> _Task instructions_:
How do the lines below between the ones holding "# Side-chain requirements" and "The two are", inclusive, read? Give them again exactly, with no other lines.

> _Data provided_:

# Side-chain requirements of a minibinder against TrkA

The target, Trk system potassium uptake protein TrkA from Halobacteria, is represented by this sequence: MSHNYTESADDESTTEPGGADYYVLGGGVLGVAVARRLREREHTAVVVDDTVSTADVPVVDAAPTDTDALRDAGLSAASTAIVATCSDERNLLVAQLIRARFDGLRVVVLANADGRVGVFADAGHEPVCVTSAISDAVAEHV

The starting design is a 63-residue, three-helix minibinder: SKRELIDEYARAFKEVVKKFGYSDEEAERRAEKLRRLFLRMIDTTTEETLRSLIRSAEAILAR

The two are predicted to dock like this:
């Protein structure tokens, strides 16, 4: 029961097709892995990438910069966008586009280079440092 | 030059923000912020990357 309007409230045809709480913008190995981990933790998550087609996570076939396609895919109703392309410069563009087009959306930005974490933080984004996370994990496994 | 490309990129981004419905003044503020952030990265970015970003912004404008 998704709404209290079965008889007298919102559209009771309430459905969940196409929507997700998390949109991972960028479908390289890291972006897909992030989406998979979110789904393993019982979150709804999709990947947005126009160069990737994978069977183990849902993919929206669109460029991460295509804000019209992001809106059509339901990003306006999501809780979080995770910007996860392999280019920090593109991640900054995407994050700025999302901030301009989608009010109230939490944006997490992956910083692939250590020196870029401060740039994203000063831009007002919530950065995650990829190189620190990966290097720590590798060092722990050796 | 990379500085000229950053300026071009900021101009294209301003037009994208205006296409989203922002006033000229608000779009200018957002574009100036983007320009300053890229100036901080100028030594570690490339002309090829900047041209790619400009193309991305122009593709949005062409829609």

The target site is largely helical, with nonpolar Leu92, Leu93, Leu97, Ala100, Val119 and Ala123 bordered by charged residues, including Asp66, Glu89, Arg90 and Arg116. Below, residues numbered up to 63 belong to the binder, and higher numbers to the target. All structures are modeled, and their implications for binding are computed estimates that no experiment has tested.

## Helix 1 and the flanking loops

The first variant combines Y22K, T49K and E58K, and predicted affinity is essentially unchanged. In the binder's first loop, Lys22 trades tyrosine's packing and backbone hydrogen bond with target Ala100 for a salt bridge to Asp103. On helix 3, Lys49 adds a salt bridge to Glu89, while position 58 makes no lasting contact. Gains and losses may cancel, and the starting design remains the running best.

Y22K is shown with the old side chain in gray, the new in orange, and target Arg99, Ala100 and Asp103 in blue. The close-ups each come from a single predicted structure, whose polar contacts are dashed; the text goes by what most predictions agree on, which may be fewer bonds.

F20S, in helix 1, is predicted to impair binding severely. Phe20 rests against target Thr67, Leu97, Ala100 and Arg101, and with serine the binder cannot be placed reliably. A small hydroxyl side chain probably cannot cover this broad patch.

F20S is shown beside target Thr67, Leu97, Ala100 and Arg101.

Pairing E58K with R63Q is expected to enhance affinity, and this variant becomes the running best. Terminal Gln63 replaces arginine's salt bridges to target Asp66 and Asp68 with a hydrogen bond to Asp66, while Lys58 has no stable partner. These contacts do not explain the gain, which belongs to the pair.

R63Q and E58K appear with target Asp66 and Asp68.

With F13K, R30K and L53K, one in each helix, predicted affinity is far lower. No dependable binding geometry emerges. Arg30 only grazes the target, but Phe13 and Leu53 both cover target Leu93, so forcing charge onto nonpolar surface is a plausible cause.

* * *

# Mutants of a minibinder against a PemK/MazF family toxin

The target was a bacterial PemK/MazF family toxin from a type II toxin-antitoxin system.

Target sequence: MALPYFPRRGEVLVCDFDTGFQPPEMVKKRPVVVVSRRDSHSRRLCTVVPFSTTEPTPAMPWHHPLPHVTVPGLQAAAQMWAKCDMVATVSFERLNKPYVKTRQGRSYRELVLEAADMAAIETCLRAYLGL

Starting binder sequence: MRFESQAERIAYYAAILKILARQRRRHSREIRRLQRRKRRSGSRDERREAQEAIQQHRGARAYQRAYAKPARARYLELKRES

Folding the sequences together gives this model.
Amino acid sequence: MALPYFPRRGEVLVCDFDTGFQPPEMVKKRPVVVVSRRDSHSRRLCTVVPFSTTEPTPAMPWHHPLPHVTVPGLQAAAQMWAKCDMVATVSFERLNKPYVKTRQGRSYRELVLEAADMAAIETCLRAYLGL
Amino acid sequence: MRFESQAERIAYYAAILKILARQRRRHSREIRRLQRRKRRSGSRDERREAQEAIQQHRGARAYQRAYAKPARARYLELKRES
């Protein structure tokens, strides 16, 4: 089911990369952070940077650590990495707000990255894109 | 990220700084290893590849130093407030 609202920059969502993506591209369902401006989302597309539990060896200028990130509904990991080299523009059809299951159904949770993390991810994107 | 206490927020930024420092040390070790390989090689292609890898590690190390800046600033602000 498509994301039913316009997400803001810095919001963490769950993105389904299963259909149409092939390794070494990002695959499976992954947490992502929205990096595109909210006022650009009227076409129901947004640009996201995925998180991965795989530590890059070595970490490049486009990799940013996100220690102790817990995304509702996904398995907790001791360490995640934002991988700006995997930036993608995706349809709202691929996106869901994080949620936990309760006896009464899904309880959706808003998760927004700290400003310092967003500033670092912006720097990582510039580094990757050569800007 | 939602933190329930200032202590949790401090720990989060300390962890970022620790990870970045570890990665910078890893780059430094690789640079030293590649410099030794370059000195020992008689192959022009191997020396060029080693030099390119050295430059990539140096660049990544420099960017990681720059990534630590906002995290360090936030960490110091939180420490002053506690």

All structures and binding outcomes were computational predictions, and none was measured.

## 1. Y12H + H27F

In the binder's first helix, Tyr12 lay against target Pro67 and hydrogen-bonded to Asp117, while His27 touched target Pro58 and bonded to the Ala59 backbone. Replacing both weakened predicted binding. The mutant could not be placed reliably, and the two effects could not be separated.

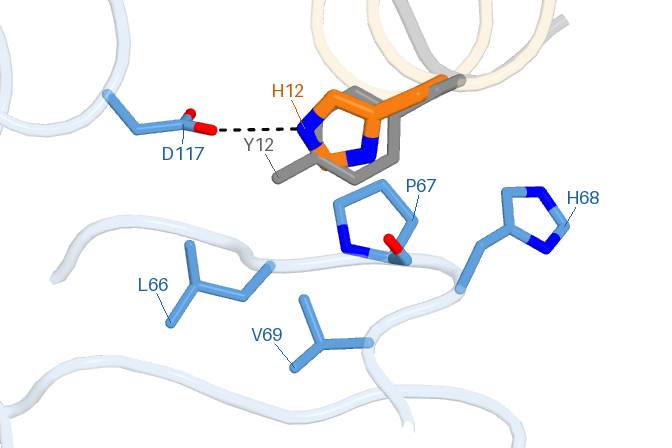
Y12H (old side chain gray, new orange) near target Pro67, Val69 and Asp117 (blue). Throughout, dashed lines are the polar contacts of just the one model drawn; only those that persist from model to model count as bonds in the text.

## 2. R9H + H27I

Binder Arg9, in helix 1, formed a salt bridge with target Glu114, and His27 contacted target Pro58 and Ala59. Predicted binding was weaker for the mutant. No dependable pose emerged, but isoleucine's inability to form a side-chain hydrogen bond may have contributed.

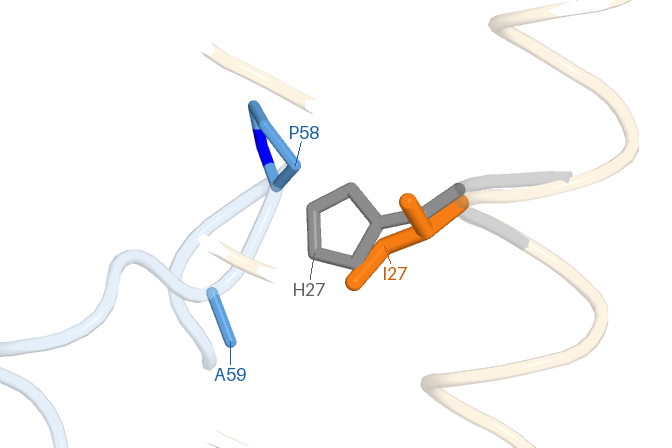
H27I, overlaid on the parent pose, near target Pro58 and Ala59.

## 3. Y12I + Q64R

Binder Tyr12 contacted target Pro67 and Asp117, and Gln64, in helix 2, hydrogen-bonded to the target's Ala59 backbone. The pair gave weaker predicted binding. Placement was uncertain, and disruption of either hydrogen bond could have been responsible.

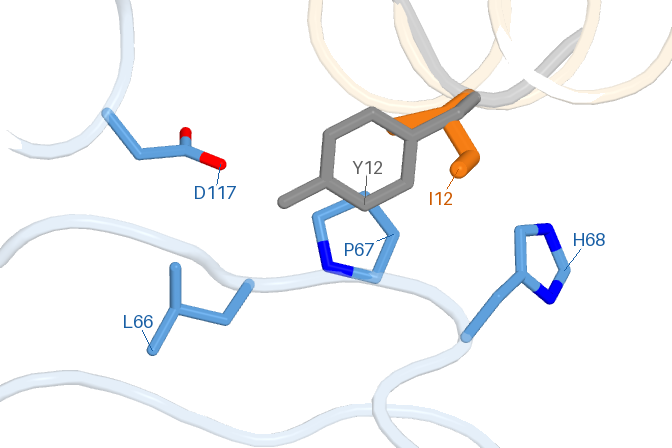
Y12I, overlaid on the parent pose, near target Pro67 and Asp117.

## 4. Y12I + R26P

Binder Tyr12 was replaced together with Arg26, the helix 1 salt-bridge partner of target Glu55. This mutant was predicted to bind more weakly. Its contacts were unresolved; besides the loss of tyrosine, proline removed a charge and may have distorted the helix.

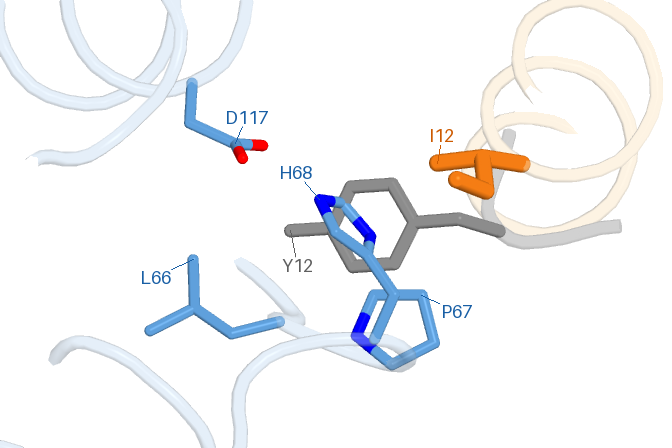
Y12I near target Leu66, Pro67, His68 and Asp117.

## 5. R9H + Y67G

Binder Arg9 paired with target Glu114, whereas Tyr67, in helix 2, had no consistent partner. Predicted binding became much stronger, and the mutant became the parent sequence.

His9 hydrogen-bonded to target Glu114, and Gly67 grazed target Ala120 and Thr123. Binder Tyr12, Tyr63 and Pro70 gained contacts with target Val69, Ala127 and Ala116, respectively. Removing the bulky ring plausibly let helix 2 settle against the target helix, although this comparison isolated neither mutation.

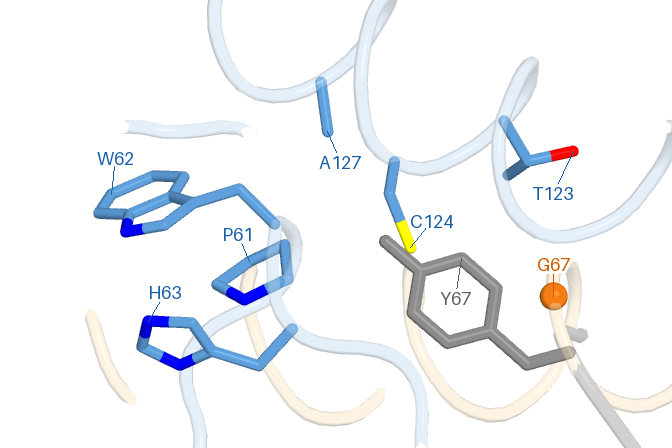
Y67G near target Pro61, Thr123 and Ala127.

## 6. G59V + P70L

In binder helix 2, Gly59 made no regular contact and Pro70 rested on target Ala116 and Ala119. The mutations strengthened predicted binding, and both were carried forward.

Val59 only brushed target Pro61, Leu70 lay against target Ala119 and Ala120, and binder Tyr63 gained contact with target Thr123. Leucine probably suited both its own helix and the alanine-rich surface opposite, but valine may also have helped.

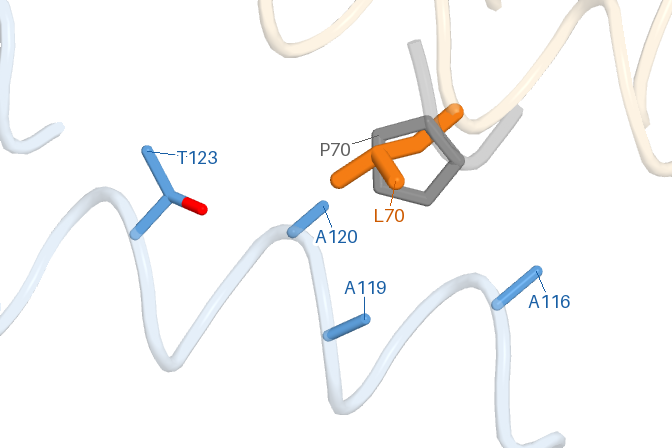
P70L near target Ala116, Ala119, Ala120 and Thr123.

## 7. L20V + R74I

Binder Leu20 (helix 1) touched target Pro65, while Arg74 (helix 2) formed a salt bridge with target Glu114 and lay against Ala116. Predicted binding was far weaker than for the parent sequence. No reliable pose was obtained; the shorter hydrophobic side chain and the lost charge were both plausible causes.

...

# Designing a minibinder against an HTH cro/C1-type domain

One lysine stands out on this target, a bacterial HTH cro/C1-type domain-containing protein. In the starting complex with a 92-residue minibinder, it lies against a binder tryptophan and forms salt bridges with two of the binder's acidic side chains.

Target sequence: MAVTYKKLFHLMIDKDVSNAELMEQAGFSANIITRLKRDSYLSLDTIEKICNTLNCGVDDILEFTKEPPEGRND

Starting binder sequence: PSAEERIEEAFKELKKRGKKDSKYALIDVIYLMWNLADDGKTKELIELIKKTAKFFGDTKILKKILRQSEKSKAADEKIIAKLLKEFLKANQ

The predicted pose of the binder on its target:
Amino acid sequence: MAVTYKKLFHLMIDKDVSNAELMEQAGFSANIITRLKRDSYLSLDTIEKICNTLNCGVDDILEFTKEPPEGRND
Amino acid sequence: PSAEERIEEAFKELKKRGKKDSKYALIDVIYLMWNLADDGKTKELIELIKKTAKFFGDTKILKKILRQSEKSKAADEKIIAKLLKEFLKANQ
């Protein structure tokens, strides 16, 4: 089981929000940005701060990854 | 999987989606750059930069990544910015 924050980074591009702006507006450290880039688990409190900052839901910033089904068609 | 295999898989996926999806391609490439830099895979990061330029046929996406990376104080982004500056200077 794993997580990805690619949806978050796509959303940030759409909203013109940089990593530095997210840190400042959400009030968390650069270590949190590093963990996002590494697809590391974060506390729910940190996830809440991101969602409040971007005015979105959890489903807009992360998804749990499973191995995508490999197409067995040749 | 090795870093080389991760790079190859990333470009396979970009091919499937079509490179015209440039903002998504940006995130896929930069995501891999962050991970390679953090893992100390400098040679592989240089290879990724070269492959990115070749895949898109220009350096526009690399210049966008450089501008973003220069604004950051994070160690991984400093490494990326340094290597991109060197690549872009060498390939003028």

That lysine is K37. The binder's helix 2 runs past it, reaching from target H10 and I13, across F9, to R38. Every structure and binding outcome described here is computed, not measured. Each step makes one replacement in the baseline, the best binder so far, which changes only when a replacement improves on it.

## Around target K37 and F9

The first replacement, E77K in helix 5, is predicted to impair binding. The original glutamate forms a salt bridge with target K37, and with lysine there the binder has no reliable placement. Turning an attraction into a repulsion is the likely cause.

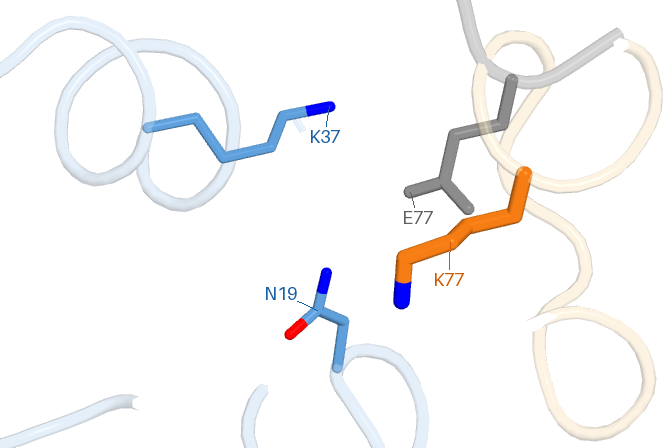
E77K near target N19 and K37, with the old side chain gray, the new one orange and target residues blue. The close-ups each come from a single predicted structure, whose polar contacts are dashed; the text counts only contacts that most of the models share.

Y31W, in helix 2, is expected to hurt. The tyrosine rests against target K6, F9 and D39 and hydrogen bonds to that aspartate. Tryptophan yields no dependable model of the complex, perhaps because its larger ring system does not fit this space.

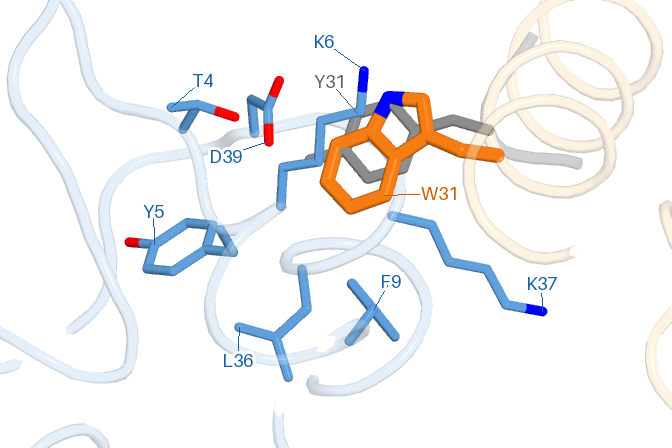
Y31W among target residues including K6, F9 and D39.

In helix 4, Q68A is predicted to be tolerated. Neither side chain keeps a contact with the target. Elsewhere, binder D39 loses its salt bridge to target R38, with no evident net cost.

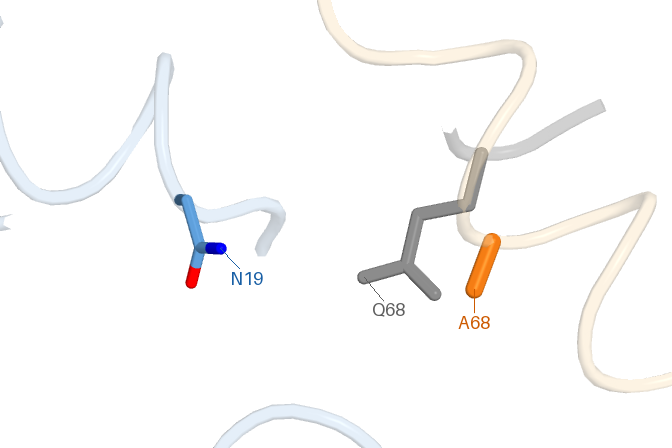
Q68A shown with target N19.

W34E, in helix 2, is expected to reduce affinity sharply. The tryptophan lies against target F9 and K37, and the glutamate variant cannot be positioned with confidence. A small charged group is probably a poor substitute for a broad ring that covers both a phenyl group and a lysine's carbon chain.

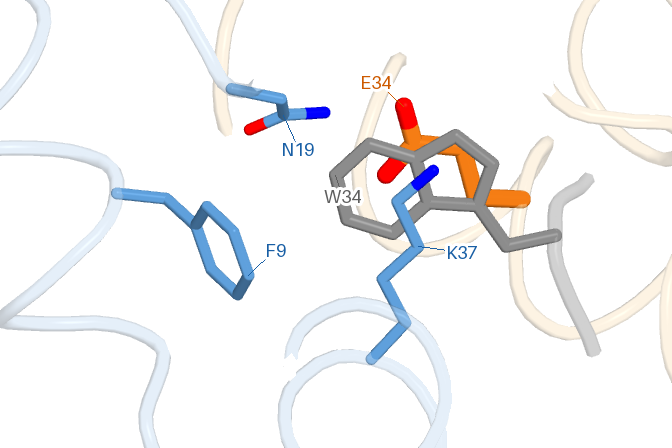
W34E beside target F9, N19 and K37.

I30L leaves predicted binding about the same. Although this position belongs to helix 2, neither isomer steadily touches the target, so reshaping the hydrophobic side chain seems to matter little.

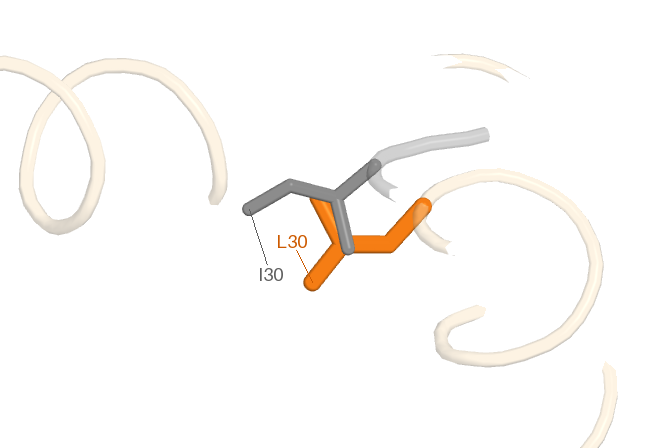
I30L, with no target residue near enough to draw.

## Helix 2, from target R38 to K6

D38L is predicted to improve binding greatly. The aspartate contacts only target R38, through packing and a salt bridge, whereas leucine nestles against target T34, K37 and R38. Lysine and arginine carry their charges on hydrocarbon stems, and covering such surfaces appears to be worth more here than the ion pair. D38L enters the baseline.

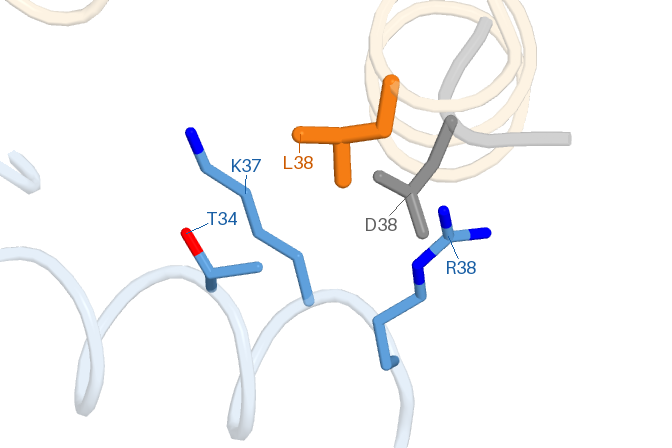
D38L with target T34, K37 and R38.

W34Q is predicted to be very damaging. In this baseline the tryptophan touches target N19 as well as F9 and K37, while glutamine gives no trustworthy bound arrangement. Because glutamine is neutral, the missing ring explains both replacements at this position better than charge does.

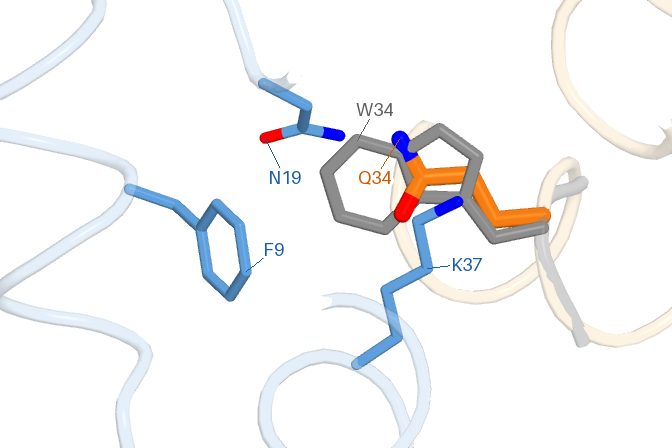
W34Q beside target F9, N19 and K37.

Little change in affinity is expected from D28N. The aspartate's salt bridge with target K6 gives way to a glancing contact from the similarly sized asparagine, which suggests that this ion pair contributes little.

> _Task result_:
# Side-chain requirements of a minibinder against TrkA

The target, Trk system potassium uptake protein TrkA from Halobacteria, is represented by this sequence: MSHNYTESADDESTTEPGGADYYVLGGGVLGVAVARRLREREHTAVVVDDTVSTADVPVVDAAPTDTDALRDAGLSAASTAIVATCSDERNLLVAQLIRARFDGLRVVVLANADGRVGVFADAGHEPVCVTSAISDAVAEHV

The starting design is a 63-residue, three-helix minibinder: SKRELIDEYARAFKEVVKKFGYSDEEAERRAEKLRRLFLRMIDTTTEETLRSLIRSAEAILAR

The two are predicted to dock like this:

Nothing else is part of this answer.